Menschen die nicht fähig sind Verantwortung für sich selber zu übernehemen, dies aber evt. nicht erkennen können; sollten diese Kinder zeugen dürfen oder nicht?
Ein z.B. geistig Behinderter ist nicht in der Lage für sich und erst recht nicht für andere zu Sorgen, nun besteht aber die Möglichkeit das diese Nachkommen zeugen, die ertens auch geistig behindert werden (aufgrund von erbanlagen und dem sozialen Umfeld) und zweitens aufgrund des Umfeldes leiden müssen und somit eine Entwicklungsstörung davon tragen.
Wäre es besser eine "Prüfung" für Eltern zu erlassen um Kinder zu schützen?
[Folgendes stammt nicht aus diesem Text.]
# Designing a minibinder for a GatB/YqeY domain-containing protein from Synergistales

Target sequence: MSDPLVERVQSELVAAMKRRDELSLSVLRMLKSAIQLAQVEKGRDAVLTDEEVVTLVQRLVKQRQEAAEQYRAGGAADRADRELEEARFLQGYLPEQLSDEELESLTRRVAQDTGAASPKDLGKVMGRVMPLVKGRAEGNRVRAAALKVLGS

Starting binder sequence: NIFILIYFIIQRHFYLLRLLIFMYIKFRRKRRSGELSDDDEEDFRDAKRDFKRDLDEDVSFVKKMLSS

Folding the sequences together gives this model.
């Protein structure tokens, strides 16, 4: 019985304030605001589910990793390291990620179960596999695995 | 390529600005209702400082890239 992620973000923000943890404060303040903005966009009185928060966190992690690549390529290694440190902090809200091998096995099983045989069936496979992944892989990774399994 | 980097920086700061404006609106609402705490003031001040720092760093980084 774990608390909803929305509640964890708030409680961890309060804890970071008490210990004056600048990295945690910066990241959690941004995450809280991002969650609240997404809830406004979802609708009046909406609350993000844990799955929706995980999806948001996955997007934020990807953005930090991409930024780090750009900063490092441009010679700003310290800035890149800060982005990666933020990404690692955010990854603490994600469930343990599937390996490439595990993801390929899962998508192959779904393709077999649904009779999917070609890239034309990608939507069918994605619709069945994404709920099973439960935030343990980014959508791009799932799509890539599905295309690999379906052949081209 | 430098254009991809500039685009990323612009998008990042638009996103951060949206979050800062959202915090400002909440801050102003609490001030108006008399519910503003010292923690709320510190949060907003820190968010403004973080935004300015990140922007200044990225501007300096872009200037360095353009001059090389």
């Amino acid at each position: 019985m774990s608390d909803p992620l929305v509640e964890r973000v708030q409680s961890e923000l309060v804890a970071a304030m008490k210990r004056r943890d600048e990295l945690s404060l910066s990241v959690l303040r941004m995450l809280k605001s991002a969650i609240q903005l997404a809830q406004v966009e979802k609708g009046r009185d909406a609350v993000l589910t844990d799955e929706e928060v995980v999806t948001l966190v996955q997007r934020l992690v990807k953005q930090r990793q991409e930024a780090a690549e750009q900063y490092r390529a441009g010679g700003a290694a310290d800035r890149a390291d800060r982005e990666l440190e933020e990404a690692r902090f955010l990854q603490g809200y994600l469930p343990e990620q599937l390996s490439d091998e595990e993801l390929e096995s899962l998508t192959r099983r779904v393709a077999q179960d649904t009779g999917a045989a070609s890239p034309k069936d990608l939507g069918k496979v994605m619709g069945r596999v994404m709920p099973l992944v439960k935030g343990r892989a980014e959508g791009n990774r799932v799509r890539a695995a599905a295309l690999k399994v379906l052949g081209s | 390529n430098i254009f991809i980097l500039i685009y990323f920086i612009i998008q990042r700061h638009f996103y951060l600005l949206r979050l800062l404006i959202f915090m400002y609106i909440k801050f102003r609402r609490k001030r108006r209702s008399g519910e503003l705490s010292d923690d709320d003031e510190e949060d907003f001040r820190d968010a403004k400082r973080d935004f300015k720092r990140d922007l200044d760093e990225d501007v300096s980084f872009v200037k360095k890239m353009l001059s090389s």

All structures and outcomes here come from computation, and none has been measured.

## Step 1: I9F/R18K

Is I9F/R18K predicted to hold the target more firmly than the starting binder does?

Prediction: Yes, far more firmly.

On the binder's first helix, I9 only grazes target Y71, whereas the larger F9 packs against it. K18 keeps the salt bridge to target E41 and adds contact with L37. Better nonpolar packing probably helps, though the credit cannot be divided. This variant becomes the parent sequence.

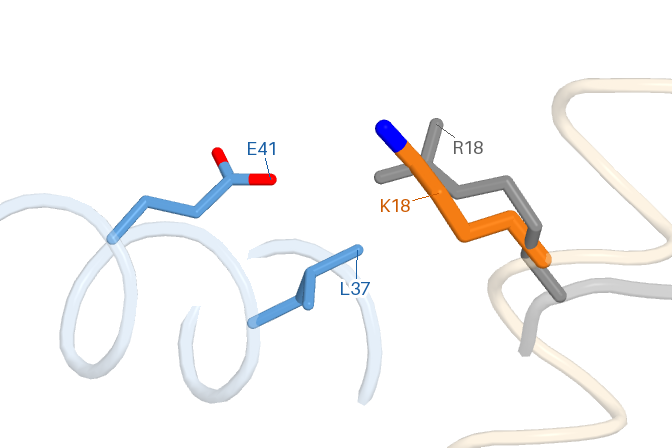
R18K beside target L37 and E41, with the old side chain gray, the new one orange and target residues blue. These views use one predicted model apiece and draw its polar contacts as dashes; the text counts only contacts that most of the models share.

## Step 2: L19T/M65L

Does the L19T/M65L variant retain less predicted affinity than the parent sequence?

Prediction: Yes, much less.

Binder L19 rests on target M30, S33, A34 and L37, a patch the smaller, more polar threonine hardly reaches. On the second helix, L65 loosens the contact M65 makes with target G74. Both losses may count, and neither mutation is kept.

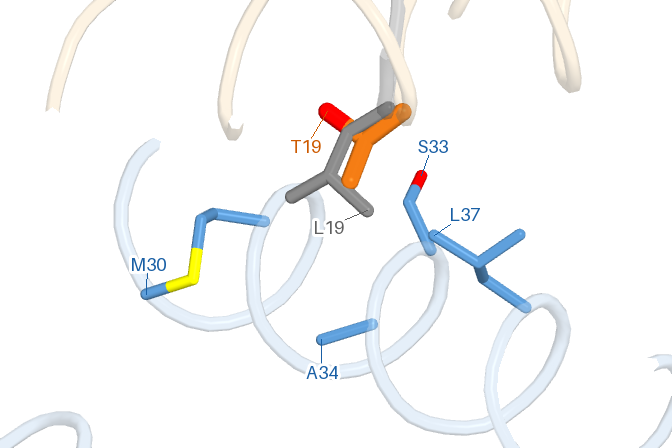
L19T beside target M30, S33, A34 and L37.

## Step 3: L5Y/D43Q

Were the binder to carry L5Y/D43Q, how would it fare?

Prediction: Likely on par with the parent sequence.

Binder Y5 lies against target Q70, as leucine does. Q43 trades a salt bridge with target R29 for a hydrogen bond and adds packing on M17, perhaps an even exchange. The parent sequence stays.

Fängt nicht der Schutz von Leben an bevor es entsteht?

hallo,..
also ich glaube dass wenn man geistig behindert ist, in den meisten fällen gar nicht in der lage ist zb."eine frau zu lieben" oder sex zu haben... wer weis.. ich bin da nicht so informiert in sachen geistige behinderung... aber ich denke dass es die evolutio so wollte... klingt komisch, is aber so :) denn wenn JEDER kinder zeugen könnte usw usw... da gebe is irgendwann kein gleichgewicht mehr... meiner meinung nach dürften schwerst behinderte keine kinderzeugen da die eltern ihnen zwar einem kind das leben schenken, das kind aber somit dann auch in mitleidenschaft zeihen und es somit unverantwortlich wäre... bei leuten die zb. autistisch sind oder so... da kann man drüber streiten weil autisten keine schwer geistig behinderten leute sind und meiner meinung nach auch durchaus in der lage wären ein kind zu erziehen....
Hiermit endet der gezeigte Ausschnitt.